In the following listing, find the lines containing "earlier" and report them.

======== TASK MATERIAL

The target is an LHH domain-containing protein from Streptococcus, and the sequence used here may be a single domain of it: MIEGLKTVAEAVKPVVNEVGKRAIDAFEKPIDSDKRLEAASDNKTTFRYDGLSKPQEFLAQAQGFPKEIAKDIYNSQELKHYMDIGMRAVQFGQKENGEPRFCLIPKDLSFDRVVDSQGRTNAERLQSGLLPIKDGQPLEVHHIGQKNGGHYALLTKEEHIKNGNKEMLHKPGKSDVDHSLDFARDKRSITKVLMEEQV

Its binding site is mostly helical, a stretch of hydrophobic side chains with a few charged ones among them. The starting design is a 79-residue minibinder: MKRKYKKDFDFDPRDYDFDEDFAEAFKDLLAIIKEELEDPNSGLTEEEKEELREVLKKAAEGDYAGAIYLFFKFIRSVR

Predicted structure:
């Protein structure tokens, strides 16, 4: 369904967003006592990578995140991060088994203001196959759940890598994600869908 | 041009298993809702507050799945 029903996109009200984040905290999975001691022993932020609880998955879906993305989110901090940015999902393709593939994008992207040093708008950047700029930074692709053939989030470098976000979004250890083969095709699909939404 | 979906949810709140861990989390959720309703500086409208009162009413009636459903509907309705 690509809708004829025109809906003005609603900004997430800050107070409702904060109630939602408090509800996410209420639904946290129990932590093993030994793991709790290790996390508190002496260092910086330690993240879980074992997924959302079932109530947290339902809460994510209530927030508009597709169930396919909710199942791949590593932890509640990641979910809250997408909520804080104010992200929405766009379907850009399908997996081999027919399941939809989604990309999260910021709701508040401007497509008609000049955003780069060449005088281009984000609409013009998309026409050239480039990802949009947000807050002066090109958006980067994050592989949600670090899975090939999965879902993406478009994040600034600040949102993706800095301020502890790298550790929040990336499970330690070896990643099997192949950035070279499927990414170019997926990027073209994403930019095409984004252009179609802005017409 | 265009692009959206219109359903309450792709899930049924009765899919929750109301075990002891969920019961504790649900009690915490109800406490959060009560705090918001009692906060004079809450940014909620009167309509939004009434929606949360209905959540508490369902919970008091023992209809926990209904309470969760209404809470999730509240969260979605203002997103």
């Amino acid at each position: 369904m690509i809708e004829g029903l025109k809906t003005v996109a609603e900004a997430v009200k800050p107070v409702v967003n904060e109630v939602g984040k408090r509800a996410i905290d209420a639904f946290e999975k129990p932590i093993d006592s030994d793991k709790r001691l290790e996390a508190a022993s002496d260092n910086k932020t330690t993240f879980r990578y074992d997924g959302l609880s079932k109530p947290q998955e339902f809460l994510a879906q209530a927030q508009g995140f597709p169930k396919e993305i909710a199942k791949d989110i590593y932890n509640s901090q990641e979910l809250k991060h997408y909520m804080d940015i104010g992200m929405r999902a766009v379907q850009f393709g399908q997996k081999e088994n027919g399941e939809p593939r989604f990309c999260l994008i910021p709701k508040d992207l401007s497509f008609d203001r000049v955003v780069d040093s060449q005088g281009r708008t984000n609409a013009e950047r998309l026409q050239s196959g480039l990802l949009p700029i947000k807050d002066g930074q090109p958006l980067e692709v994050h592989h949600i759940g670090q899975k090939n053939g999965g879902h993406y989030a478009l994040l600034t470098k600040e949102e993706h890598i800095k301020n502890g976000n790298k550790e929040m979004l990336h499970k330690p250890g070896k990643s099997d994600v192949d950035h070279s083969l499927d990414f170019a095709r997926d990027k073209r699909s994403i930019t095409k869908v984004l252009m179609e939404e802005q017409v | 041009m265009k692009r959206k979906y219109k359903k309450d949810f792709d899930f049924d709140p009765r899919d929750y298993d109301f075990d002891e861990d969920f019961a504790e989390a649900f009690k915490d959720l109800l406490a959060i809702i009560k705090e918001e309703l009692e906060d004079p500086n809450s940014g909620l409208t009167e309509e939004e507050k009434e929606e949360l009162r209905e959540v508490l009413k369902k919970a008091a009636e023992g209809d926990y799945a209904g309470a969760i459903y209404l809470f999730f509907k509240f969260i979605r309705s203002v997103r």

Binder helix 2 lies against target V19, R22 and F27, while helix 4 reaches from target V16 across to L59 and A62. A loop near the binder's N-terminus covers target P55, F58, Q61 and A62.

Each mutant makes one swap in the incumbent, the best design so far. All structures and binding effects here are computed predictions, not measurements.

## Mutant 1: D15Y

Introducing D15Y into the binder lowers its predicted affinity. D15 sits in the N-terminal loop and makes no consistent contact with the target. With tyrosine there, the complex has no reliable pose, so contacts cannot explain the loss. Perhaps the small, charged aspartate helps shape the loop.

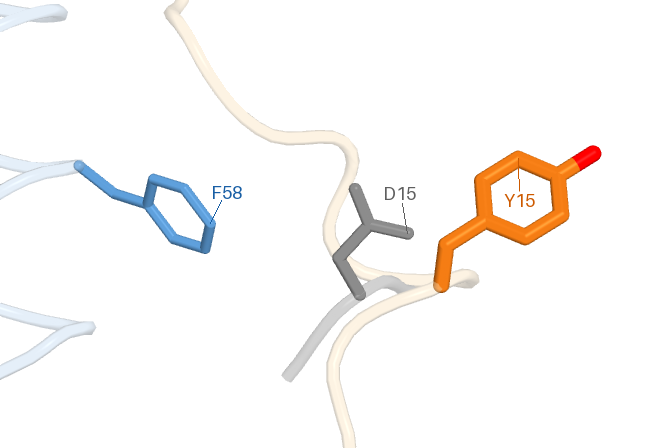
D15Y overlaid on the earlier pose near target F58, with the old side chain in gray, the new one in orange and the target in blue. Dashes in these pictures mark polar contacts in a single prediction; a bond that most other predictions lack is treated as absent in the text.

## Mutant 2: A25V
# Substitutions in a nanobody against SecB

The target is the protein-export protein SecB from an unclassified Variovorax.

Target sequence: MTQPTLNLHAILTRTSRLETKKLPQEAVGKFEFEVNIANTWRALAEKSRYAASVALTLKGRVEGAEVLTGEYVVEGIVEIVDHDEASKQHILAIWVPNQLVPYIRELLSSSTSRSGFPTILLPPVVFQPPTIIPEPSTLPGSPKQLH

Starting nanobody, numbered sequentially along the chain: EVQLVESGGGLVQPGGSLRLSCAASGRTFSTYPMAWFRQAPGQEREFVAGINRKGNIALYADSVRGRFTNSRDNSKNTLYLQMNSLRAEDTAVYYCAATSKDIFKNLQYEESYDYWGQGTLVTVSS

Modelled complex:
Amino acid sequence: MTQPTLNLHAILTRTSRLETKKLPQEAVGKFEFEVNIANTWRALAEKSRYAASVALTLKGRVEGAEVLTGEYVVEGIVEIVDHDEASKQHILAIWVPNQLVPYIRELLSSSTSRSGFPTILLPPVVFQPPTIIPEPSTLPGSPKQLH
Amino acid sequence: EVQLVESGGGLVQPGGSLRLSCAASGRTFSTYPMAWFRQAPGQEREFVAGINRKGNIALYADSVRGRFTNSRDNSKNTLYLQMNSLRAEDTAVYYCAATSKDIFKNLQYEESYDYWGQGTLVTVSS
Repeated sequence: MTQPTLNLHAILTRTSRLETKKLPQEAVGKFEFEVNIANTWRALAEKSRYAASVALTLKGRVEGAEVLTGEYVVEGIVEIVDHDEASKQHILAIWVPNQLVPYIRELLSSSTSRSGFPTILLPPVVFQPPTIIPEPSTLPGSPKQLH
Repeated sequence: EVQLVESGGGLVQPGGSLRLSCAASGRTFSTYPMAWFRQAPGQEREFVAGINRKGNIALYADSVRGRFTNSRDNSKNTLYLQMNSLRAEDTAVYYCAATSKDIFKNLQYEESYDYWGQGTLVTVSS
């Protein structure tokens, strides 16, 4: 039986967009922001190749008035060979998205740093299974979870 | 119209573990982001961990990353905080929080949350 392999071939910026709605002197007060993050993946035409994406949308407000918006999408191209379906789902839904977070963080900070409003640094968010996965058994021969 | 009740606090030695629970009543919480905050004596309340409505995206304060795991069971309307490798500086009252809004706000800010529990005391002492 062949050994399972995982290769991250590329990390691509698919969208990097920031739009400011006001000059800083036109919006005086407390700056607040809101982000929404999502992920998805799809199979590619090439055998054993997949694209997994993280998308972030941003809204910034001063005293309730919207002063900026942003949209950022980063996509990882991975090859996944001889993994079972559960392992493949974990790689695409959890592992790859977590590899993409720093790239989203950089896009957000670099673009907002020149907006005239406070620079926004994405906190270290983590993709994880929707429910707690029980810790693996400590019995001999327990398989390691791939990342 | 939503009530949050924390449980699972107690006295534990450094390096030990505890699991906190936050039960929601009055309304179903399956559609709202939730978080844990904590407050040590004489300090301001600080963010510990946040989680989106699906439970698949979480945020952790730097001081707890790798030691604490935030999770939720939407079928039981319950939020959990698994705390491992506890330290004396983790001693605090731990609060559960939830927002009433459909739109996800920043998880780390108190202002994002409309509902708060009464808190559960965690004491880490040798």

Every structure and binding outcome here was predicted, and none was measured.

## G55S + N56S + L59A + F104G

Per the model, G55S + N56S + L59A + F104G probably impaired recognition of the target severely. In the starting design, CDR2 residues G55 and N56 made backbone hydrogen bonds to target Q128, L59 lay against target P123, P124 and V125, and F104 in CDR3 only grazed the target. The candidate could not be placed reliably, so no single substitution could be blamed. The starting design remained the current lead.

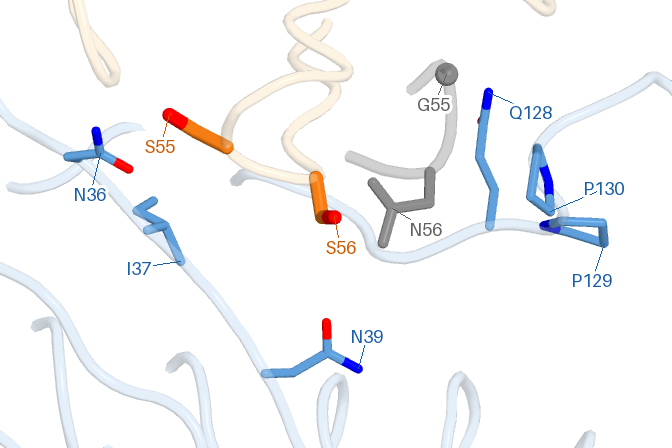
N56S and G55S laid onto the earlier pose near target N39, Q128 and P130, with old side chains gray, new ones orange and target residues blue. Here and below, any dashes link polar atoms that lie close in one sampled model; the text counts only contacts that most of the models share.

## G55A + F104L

================

• [SOLUTION TO THIS PROBLEM]
D15Y overlaid on the earlier pose near target F58, with the old side chain in gray, the new one in orange and the target in blue. Dashes in these pictures mark polar contacts in a single prediction; a bond that most other predictions lack is treated as absent in the text.
N56S and G55S laid onto the earlier pose near target N39, Q128 and P130, with old side chains gray, new ones orange and target residues blue. Here and below, any dashes link polar atoms that lie close in one sampled model; the text counts only contacts that most of the models share.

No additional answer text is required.